F. replied, “Mama, that’s not true, we aren’t starting a new life.”
“Well, we will be in a new place with new people, but yes we will still be around other humans, that won’t change,” I explained.
“And Mama, everyone will still have hearts.”
F. is not an ordinary boy. For all the people who have heard my news in private and some who have talked of “deficits” and ‘behaviors we can correct,’ I’m not sure they understand that there is nothing to change or modify in those who are born different. In the depth and width of a human life few of us fit any model perfectly. If someone does ‘fit in’ that person tends to have a certain dullness. Likely to ‘fit in’ an unconscious burden of generations of restrictions are living within them. Then there are people like me and F., even when we want to fit in, we never will.
I remember my father adoring me and my strong voice in the family. I learned. I learned how to walk this world pretty well. I did have this privilege. A small school, music, drama, sports, teachers who cared and saw me as a whole person and not just a brain, and friends who understood that I was averse to hugs and touch.
I’ve heard sorrys. I’ve heard he can have a normal life.
How can I want my children to have a “normal” or “normative” life?
It is no accident that my children chose me. Their bodies grew and their hearts beat in my body for nine months and I felt every single labor pain through which they arrived on this land. My boys chose a heart that has been tested with a family history of mental illness, alcoholism, suicide, poverty, loss of a traditional life, and so much more.
I wonder if you are out there, another mother or father like me, in love so deeply with your different child. I want to know that worry is not a place for us to visit often. For his difference is F’s strength. He doesn’t need to please anyone. He knows what he likes. He doesn’t need any approval. Like all of us he wants unconditional love. He wants to be unencumbered to pursue his passionate interests. He wants to play, run, fight, laugh, joke, and cry with his brothers. He wants friends, but he won’t chase after anyone.

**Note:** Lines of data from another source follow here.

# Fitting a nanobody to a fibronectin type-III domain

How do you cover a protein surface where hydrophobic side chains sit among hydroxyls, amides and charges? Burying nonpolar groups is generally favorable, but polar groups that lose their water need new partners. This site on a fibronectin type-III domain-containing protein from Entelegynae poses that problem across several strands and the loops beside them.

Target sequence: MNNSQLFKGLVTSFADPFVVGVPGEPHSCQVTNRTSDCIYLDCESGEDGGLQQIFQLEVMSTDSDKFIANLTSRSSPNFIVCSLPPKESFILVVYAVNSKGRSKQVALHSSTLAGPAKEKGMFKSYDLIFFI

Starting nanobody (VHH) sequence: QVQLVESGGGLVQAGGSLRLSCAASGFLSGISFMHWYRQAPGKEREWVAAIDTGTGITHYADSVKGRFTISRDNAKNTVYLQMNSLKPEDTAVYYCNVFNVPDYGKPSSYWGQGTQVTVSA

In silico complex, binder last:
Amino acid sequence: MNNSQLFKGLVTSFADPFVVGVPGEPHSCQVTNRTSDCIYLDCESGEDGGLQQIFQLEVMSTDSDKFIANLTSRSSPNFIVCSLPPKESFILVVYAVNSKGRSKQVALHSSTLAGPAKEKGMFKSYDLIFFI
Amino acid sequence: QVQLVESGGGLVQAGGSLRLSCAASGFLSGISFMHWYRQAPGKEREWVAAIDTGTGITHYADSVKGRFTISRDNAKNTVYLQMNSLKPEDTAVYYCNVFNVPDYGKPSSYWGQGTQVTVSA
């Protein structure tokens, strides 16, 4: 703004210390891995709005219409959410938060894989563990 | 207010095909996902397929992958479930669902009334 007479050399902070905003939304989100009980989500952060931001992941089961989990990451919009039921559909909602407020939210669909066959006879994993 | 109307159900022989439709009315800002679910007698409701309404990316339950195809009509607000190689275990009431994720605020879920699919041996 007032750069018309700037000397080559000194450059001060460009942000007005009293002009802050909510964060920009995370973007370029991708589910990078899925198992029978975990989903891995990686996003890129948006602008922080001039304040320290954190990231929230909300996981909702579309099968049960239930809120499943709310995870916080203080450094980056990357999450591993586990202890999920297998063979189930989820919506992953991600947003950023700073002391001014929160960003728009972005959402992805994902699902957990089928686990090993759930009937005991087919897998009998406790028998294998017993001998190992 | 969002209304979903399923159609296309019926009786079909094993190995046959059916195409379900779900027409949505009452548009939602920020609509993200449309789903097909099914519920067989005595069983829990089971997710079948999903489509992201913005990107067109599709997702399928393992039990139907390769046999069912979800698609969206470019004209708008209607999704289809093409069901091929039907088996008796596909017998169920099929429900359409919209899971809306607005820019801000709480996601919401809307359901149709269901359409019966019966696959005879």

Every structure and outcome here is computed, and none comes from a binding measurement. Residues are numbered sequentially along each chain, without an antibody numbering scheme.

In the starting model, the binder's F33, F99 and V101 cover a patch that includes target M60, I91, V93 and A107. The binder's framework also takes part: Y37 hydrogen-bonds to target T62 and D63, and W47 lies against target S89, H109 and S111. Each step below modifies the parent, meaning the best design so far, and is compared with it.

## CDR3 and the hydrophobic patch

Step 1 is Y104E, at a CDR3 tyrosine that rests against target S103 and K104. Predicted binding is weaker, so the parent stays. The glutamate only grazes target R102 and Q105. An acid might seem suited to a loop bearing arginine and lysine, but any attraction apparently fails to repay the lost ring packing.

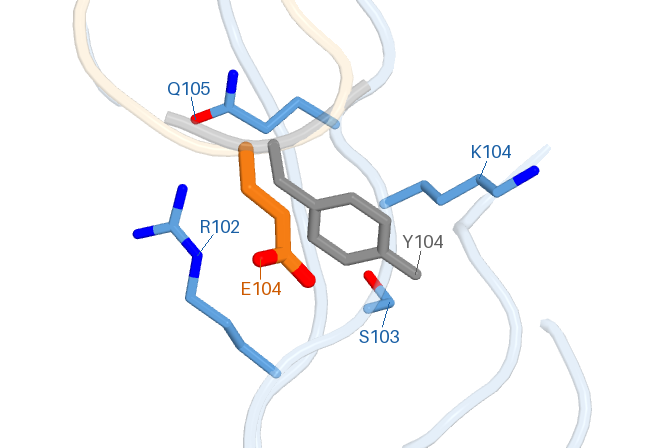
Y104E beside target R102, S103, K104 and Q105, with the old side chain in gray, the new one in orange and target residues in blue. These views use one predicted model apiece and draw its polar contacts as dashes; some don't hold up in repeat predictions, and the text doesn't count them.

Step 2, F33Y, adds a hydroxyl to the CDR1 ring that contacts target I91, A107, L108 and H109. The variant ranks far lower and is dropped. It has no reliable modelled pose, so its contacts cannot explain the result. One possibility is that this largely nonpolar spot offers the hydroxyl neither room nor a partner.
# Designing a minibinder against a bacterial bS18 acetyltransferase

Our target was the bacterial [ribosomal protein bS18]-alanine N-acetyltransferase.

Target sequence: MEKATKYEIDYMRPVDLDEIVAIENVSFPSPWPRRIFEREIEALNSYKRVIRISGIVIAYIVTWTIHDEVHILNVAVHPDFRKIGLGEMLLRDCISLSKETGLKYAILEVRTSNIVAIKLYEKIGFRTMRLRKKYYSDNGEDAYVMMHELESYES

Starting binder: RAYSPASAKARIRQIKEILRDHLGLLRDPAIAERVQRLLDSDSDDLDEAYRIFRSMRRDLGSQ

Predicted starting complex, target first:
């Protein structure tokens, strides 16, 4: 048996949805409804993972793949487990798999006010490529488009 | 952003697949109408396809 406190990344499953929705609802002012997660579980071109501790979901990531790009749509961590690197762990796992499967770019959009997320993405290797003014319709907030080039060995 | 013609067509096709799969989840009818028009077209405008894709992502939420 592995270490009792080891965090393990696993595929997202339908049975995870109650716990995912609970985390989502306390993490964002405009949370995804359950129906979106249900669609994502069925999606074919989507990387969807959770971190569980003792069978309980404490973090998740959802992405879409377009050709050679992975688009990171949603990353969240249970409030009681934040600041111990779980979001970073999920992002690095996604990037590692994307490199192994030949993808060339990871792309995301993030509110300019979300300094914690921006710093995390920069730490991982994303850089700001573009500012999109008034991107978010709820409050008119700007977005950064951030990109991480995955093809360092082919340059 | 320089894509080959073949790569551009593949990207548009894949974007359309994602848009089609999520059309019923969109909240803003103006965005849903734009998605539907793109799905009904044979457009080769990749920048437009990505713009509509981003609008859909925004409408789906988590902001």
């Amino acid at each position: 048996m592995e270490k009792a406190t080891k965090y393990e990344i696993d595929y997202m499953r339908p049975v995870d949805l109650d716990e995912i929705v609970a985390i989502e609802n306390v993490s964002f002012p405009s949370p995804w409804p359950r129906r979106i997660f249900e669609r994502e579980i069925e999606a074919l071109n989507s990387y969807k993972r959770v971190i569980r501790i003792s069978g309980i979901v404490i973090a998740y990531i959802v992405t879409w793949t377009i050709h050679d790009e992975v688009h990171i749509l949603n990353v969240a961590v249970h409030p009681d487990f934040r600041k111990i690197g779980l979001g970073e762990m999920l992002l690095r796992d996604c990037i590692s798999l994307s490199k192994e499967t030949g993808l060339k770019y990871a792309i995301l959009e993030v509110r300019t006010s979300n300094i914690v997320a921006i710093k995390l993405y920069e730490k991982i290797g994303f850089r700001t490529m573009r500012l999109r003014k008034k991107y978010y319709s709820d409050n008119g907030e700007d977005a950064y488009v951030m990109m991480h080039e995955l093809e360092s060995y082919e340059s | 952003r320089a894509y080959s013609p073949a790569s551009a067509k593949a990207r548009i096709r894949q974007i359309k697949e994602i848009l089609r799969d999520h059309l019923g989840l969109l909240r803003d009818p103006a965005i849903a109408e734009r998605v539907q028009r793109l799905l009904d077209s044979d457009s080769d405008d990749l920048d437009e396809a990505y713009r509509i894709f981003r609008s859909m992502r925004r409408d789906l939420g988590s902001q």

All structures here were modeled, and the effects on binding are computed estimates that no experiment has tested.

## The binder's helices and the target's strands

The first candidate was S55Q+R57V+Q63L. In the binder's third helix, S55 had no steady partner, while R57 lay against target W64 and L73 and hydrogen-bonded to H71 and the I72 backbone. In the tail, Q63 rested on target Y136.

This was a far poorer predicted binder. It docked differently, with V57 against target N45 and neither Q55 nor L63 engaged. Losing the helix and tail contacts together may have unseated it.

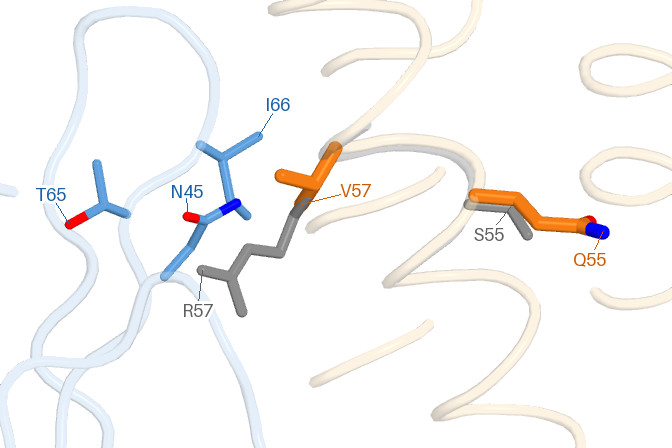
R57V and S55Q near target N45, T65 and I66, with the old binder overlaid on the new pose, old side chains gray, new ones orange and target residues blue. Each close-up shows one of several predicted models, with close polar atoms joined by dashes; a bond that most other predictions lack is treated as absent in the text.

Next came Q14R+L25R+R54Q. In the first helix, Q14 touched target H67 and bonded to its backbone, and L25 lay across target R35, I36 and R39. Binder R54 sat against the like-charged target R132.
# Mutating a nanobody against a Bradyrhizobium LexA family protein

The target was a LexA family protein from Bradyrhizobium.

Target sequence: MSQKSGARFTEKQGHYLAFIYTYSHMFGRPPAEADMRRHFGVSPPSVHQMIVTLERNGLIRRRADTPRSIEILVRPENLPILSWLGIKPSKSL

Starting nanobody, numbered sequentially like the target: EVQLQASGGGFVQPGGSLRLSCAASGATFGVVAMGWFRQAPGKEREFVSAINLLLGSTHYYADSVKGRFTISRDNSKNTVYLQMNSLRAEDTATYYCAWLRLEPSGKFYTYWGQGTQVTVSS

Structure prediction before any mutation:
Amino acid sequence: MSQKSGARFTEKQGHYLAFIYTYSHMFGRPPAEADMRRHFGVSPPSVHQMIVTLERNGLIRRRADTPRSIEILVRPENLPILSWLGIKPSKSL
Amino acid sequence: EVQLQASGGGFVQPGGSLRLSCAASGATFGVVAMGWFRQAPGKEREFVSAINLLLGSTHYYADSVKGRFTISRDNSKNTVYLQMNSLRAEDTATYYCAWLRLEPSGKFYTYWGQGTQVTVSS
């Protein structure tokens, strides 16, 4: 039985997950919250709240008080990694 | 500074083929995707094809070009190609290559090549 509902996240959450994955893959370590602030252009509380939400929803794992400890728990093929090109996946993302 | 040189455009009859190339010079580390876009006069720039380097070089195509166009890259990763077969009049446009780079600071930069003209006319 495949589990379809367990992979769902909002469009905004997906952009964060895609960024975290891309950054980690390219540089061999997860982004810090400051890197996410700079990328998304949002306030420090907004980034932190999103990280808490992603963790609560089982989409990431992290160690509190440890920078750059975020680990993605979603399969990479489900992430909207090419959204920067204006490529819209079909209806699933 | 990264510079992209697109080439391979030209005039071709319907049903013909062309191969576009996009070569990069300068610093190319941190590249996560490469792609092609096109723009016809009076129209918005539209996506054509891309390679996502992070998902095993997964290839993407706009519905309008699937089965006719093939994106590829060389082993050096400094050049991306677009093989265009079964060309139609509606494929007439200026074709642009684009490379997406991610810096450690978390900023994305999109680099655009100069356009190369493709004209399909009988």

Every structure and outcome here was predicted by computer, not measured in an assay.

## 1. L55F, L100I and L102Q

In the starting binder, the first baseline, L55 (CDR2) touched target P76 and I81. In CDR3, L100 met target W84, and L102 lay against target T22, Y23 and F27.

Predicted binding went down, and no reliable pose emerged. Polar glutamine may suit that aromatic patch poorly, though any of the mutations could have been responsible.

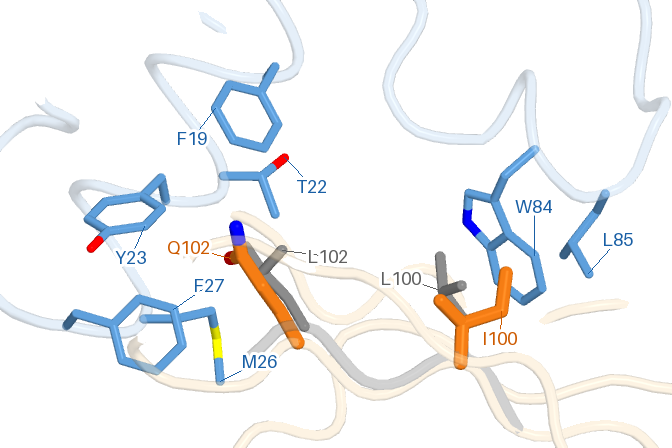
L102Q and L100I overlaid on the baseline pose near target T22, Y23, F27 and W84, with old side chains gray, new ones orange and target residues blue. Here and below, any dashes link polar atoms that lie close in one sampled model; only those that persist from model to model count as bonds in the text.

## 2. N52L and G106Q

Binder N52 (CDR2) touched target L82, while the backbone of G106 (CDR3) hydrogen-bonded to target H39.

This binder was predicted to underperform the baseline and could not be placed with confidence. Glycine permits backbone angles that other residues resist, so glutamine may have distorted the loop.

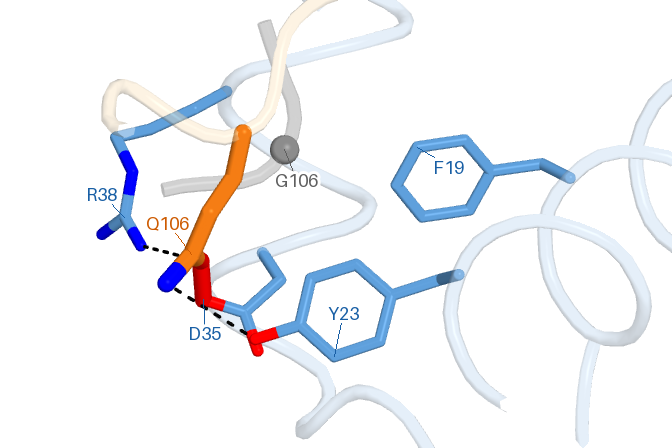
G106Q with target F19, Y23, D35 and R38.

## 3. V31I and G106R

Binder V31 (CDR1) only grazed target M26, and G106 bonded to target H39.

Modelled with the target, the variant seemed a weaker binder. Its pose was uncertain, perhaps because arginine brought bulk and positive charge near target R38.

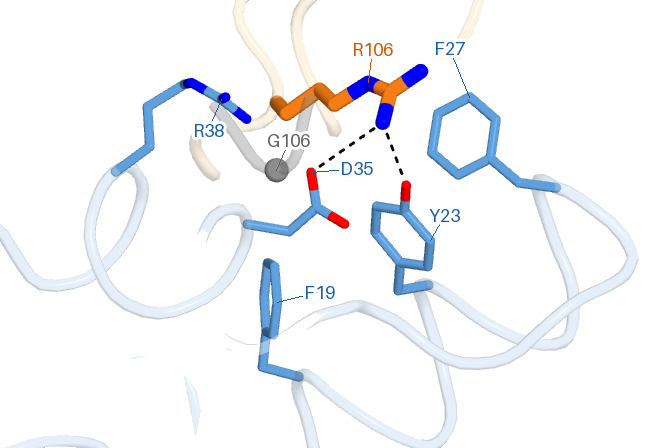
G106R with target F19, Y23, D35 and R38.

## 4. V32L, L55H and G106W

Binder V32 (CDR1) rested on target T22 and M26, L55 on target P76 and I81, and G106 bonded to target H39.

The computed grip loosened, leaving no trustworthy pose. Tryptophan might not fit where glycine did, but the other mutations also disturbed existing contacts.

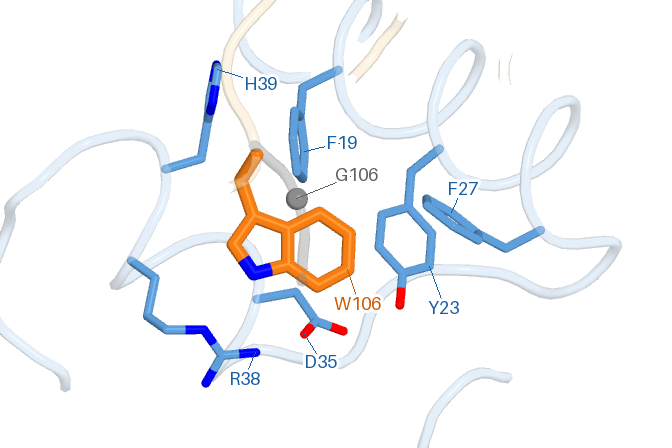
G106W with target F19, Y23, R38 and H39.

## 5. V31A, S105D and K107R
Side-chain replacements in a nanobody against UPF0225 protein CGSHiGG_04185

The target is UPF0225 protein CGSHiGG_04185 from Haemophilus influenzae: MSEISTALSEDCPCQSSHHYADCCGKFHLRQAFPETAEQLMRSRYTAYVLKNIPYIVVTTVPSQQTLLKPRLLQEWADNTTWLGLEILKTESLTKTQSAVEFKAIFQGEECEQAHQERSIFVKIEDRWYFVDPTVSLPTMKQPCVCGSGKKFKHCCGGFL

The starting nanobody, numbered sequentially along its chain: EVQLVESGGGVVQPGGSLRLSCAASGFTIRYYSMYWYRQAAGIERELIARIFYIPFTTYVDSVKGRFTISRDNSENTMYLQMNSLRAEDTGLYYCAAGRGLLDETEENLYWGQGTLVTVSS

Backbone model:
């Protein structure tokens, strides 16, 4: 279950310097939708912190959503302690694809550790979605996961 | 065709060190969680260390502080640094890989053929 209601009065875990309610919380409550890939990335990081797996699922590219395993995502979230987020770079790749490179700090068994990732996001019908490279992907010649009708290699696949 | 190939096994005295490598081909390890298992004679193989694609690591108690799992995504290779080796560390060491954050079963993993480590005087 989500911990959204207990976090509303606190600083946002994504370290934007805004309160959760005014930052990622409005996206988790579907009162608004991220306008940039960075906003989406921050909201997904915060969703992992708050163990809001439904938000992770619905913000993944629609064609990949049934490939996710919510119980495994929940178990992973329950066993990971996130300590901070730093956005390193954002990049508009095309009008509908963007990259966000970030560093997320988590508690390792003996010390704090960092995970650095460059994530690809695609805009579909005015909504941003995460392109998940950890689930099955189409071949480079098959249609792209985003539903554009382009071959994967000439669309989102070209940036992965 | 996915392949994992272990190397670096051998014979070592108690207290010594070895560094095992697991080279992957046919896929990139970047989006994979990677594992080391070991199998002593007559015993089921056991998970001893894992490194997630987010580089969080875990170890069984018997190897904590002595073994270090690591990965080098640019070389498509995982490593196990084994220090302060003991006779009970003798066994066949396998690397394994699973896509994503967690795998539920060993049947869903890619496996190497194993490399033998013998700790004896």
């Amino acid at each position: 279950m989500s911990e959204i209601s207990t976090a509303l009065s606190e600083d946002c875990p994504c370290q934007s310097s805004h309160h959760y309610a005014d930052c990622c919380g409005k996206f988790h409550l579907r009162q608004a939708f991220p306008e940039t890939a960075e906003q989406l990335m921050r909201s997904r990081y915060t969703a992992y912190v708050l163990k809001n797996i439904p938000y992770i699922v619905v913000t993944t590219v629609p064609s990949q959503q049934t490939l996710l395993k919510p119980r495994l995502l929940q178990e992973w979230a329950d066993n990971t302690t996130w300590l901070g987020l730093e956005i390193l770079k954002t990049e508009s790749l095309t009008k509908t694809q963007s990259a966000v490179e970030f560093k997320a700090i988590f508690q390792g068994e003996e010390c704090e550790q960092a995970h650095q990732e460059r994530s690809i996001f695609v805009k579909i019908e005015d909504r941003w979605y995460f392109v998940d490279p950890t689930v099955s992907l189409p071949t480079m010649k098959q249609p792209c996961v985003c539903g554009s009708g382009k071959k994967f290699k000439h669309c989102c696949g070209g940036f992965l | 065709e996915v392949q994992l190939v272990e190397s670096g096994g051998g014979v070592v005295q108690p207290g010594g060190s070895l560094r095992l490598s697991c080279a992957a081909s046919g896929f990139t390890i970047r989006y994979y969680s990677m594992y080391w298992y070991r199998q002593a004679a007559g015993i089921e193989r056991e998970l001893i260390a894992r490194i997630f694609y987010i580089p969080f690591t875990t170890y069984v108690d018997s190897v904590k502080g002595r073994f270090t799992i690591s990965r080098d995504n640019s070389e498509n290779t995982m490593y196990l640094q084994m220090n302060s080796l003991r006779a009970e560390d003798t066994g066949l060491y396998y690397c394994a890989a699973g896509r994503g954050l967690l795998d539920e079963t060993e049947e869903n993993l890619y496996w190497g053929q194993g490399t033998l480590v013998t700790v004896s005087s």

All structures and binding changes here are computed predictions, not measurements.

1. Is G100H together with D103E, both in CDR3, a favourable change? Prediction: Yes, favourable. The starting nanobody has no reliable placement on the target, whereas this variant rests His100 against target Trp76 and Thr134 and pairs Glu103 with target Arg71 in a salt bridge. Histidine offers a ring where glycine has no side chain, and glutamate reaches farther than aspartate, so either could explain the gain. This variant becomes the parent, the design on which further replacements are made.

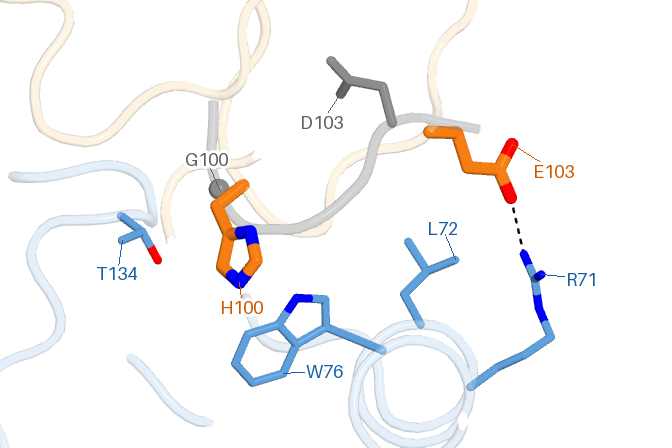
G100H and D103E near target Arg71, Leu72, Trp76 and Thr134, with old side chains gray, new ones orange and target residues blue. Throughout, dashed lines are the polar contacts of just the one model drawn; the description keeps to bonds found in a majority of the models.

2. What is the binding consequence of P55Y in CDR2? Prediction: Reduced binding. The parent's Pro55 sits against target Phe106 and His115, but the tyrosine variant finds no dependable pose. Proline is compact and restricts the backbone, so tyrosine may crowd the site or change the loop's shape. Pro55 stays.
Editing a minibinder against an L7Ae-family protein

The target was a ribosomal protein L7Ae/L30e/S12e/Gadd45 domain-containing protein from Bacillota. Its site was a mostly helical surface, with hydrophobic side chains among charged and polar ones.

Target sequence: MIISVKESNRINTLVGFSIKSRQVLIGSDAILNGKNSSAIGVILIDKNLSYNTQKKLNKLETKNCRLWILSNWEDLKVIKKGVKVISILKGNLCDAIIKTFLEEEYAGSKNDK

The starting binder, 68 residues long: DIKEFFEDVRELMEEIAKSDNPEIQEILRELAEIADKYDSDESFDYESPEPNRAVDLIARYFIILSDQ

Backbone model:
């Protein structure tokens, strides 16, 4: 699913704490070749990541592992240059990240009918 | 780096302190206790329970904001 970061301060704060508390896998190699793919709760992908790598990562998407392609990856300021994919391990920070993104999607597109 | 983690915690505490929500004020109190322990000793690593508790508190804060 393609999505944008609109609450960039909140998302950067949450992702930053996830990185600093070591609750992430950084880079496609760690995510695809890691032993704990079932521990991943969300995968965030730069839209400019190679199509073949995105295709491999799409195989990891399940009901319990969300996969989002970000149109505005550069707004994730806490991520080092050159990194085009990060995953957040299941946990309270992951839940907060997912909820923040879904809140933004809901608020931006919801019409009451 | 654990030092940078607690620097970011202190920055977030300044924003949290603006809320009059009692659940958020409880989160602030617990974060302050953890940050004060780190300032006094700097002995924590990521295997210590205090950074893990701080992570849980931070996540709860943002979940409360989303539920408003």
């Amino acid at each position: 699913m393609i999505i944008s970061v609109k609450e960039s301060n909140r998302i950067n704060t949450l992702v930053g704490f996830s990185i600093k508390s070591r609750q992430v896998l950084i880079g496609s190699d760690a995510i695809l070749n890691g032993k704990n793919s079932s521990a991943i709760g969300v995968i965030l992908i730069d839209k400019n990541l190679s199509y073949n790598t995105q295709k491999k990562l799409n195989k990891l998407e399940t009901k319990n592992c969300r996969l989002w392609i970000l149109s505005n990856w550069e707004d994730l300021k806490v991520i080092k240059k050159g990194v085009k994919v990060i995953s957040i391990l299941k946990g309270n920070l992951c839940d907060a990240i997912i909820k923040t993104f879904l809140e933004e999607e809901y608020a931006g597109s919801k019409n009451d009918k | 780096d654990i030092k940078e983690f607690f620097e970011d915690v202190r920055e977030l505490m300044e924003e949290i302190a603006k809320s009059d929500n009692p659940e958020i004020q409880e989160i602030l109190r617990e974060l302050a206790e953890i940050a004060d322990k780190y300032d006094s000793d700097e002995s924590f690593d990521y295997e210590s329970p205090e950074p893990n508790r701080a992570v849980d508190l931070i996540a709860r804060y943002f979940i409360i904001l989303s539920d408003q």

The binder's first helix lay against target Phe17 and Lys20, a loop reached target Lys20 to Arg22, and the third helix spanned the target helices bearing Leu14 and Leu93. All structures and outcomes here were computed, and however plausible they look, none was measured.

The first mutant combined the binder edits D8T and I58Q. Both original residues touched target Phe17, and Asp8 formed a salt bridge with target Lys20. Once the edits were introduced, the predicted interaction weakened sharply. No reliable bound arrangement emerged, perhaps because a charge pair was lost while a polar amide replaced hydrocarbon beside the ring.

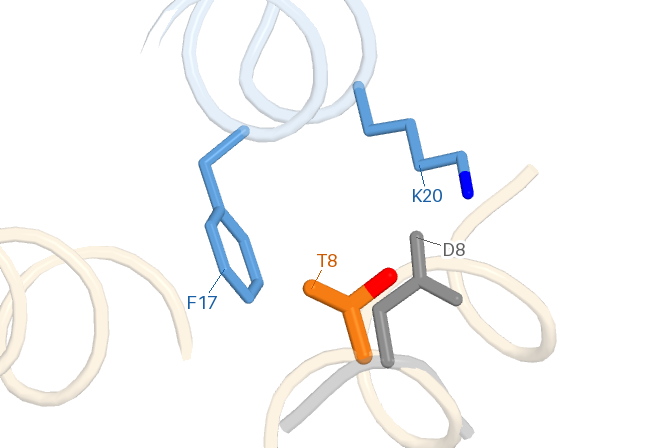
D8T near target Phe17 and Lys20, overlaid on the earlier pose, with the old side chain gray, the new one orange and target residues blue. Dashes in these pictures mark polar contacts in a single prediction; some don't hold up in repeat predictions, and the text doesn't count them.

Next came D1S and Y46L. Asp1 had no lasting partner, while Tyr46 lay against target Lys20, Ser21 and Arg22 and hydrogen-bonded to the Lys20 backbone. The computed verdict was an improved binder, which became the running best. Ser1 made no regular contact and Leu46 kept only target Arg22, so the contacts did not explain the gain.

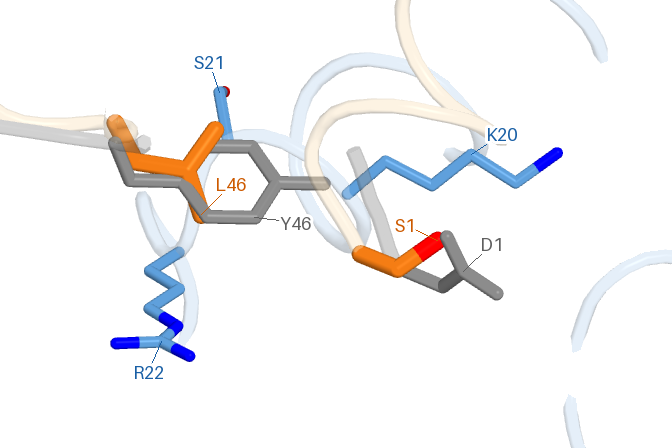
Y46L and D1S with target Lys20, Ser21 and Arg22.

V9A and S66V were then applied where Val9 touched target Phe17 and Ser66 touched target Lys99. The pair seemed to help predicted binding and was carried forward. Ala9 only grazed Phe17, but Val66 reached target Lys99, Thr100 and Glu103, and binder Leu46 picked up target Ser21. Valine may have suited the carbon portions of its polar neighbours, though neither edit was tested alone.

You may go into an interview at one of the private elite schools and your child doesn’t perform. You may be told to go do this and that. You may have never heard that there is another way. But I assure you there is, and your child is challenging you to consider it. A child doesn’t need to be neurotypical to thrive and be successful. A child whose strange edges can’t be contoured to a capitalist education system is an opportunity to question the assumptions we have about the way we are doing things.
F. is my easiest kid. He listens and adapts. He is able to say, “Mama, I want to rest.” I know for many parents their autistic kid can’t communicate verbally as easily. I cannot walk in your day or imagine the challenges you face. But I can appreciate you for loving your child and remind you that you are their advocate. Your love and confidence can demonstrate that your child is whole and worthy of being treated in such a way.
For what a country I belong to. For those who know my love for my land. For its contradictions, for its humility, for its weather, for its food, for its people, for its broken reality showing us everyday how bad things are. It is almost impossibly hard for me to arrive again in rural America, where I don’t have the comfort of the migrant diasporas, lifelong friends or Pakistani dhaba food. But I’m here doing it again, because I can. That is a privilege I am not cynical about or too obtuse to understand. I can leave Pakistan to find public education that will support me and my family, but most parents in my shoes, cannot.